A collection of useful Linux commands for cleaning malware from WordPress sites

Determined

I recently sat down to clean a server hosting a bunch of old WordPress sites. You can imagine what that looked like – about third of them were hacked in every way imaginable. I encountered bitcoin miners, post injections, mass emailers.

I realized that one type of malware produced files named lndex.php (with an l not an i), master.php, security.php, cache.php.

This command will search for the specific file name:

find . -name ‘lndex.php’

Here is how to check for all this these in one command:

find . \( -name ‘lndex.php’ -o -name ‘master.php’ -o -name ‘security.php’ -o -name ‘cache.php’ \)

Have in mind some of these may be valid files from your plugins. So you need to inspect these files for suspicious code (base64, binary etc.)

Another way of finding suspicious files is to find out what files have been modified in last say 10 days:

find ./ -ctime -10

To find *.php files that have been modified between two periods in time:

find . -name ‘*.php’ -newermt 2014-08-27 ! -newermt 2014-08-30

Find and remove *.php files (for example in a folder they do not belong in like your uploads folder). Warning! Dangerous! Make sure you are in wp-content/uploads folder first!

find . -name ‘*.php’ -exec rm -rf {} \;

Or if you want to run this in the root of several sites:

find . -name ‘*.php’ | grep “wp-content/uploads” | xargs rm

One of the hacks I’ve found ran ‘/usr/bin/host/ preloading a hacked library. Nasty (but creative) stuff. I used this command to find all PHP files that were containing ‘/usr/bin/host’ string:

grep -ri –include=*.php “/usr/bin/host” ./

In most cases I decided to delete the infected folders/plugins and re-install them where needed.
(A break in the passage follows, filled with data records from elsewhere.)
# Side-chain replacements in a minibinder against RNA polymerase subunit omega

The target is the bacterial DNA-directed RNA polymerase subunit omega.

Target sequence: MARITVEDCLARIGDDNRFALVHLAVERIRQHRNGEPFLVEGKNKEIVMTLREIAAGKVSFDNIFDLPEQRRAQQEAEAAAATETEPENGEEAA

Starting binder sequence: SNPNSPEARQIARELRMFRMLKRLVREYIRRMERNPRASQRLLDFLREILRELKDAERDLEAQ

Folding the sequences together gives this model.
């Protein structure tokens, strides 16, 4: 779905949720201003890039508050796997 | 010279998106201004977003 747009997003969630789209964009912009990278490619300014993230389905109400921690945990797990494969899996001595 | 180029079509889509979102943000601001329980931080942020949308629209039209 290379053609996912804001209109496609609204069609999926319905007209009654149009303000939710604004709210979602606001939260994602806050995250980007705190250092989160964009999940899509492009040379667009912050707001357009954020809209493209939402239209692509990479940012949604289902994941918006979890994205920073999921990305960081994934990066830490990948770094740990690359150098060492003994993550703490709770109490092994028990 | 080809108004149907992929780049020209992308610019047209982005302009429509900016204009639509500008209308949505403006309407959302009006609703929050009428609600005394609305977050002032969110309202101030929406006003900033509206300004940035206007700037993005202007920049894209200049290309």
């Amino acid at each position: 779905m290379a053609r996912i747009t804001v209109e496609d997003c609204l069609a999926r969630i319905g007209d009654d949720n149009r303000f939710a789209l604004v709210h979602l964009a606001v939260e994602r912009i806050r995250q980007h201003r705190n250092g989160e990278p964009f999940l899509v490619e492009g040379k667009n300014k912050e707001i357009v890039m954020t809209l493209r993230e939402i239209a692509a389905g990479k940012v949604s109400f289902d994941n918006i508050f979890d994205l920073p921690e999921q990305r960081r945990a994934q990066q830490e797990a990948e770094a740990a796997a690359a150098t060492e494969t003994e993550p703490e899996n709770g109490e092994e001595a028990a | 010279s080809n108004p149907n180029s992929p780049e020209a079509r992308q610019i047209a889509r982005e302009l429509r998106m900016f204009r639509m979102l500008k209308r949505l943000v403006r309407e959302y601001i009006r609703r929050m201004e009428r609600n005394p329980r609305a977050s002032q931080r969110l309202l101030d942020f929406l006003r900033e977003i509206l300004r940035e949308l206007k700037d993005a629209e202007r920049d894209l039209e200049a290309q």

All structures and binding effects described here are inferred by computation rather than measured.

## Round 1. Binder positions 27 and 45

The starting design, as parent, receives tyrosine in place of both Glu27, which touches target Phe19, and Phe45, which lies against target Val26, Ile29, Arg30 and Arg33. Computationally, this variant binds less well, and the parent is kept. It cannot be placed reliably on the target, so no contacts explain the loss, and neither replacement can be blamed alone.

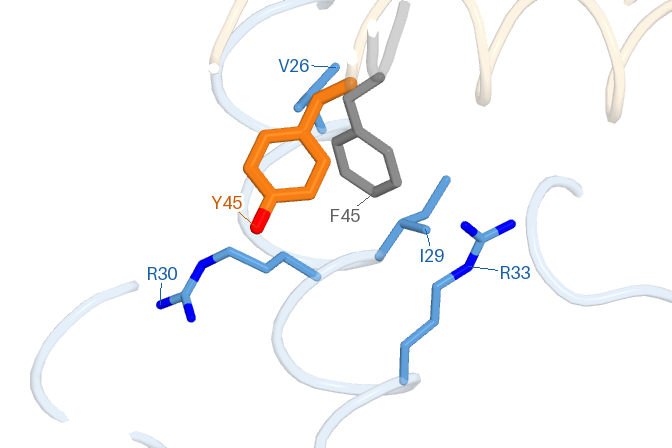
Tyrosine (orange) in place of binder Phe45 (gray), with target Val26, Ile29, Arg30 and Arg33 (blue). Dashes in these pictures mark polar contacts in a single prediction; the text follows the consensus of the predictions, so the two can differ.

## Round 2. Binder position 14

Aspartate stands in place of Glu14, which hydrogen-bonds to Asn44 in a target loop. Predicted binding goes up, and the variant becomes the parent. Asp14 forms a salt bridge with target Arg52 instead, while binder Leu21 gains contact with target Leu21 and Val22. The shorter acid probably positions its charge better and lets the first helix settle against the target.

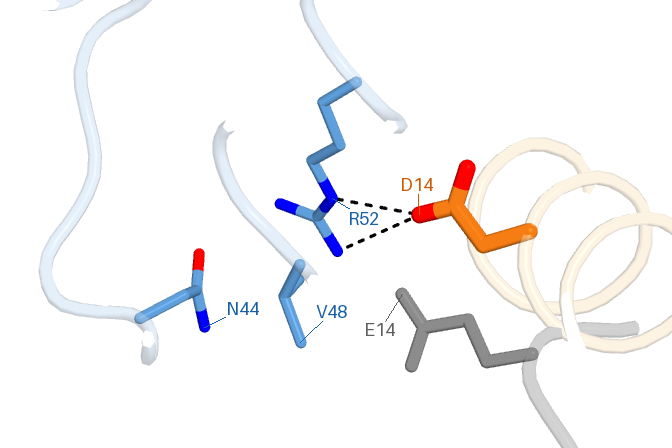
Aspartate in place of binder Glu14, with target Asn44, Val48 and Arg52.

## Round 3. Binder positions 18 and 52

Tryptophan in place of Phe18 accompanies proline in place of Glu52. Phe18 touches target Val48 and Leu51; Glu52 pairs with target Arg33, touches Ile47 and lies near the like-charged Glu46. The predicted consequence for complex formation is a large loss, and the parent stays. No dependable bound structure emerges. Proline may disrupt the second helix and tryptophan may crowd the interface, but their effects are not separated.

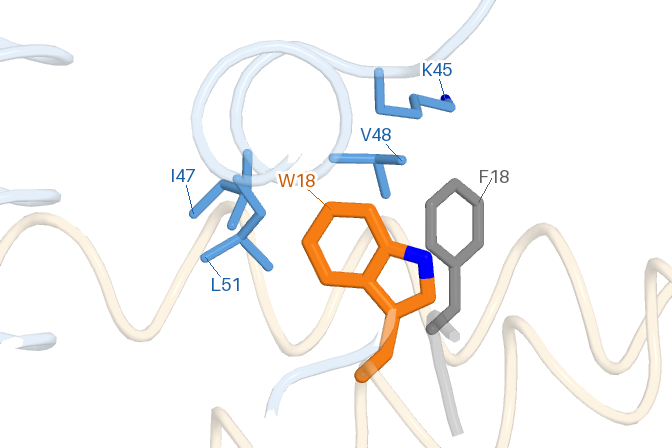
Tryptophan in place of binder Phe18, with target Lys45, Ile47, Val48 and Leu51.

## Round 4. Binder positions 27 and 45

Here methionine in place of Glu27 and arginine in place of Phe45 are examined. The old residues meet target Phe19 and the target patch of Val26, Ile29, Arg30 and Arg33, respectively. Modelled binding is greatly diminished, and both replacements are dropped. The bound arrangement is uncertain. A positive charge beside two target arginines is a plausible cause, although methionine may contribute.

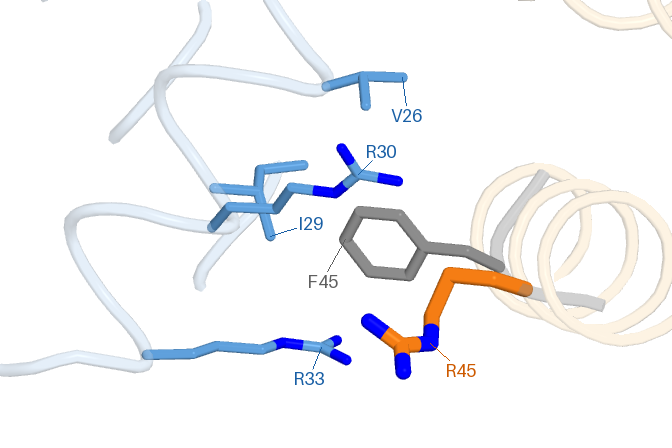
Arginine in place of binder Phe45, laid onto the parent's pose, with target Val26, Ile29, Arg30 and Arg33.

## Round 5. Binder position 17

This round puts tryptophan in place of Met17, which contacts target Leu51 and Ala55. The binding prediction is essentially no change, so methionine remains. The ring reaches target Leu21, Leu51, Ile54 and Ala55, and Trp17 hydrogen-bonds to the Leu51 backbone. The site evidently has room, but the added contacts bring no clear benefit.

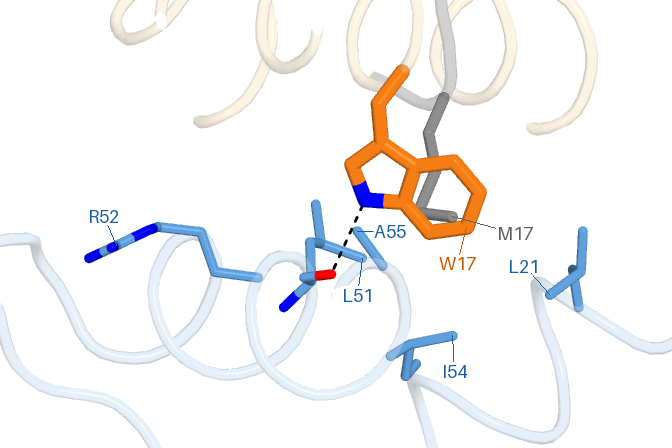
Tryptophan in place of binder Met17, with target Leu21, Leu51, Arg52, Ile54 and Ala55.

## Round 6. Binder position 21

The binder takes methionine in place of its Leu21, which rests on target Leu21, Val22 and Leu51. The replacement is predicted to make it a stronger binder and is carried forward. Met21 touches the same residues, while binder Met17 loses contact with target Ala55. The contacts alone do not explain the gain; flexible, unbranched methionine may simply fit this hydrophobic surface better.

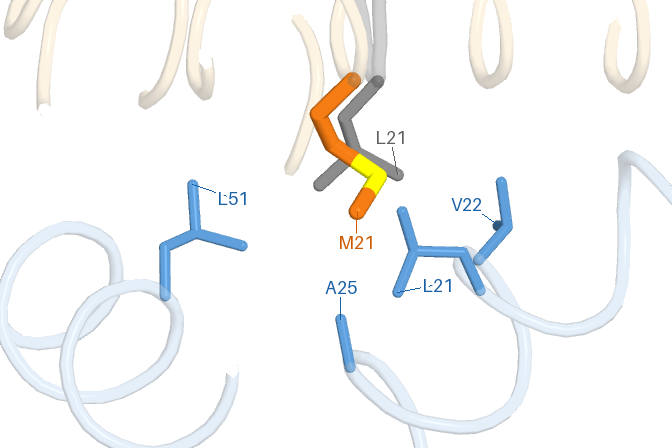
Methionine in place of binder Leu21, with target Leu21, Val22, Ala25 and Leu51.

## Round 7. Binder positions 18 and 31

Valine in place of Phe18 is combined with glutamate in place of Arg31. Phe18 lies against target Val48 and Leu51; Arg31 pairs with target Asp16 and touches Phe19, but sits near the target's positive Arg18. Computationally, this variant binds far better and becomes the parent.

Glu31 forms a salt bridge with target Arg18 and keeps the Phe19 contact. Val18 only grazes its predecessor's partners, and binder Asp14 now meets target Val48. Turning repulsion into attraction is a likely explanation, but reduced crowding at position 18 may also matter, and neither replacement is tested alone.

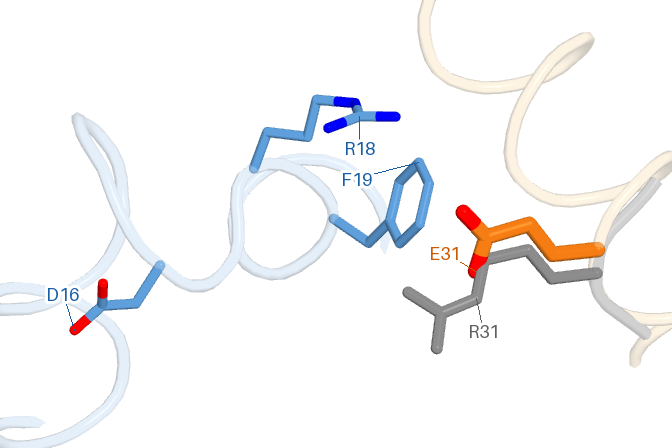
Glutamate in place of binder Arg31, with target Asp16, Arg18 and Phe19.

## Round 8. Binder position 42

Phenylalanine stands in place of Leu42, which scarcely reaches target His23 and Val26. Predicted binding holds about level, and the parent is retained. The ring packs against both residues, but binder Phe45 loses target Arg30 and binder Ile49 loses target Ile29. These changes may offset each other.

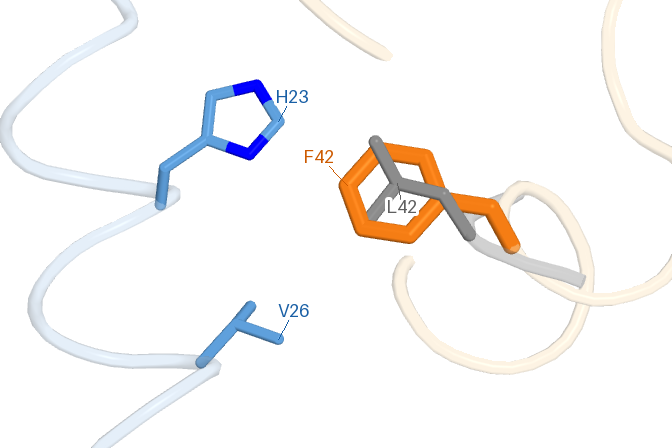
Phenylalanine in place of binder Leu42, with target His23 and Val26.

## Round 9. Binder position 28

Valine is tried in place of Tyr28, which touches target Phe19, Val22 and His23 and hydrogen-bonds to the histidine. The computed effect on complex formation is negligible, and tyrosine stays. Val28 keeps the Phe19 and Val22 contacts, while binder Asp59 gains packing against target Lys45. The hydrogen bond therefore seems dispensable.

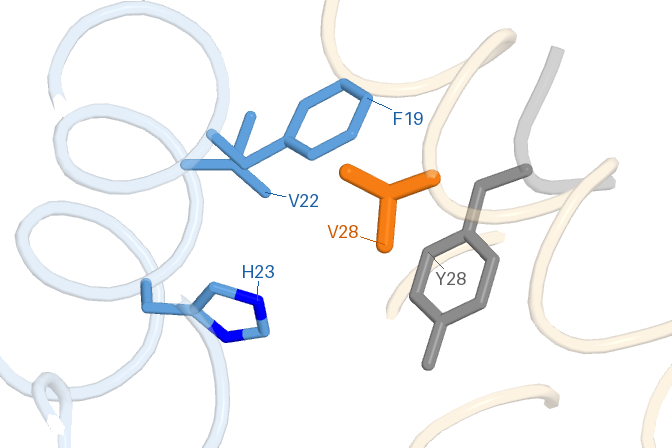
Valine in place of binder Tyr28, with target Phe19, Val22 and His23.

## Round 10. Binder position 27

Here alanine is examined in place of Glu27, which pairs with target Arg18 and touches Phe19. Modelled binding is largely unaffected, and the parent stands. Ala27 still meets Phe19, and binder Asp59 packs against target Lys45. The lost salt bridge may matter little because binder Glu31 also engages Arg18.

Sometime you need to find out what a certain process (that is taking too much CPU for example) is doing?

strace -p PID

This will filter it to open and close system calls, increase the output message length to 80 chars and dump output to a file.

strace -e open,close -s 80 -o log.txt -p PID

I remember having particularly strong negative sentiment towards hackers as I was going through all this (to put it mildly). As a result of the entire experience I told to myself that the next big feature we integrate into ManageWP will be the suite of carefully executed security tools that will help automate this process, in the same way we automated updates or backups. People should really not have to go through all this.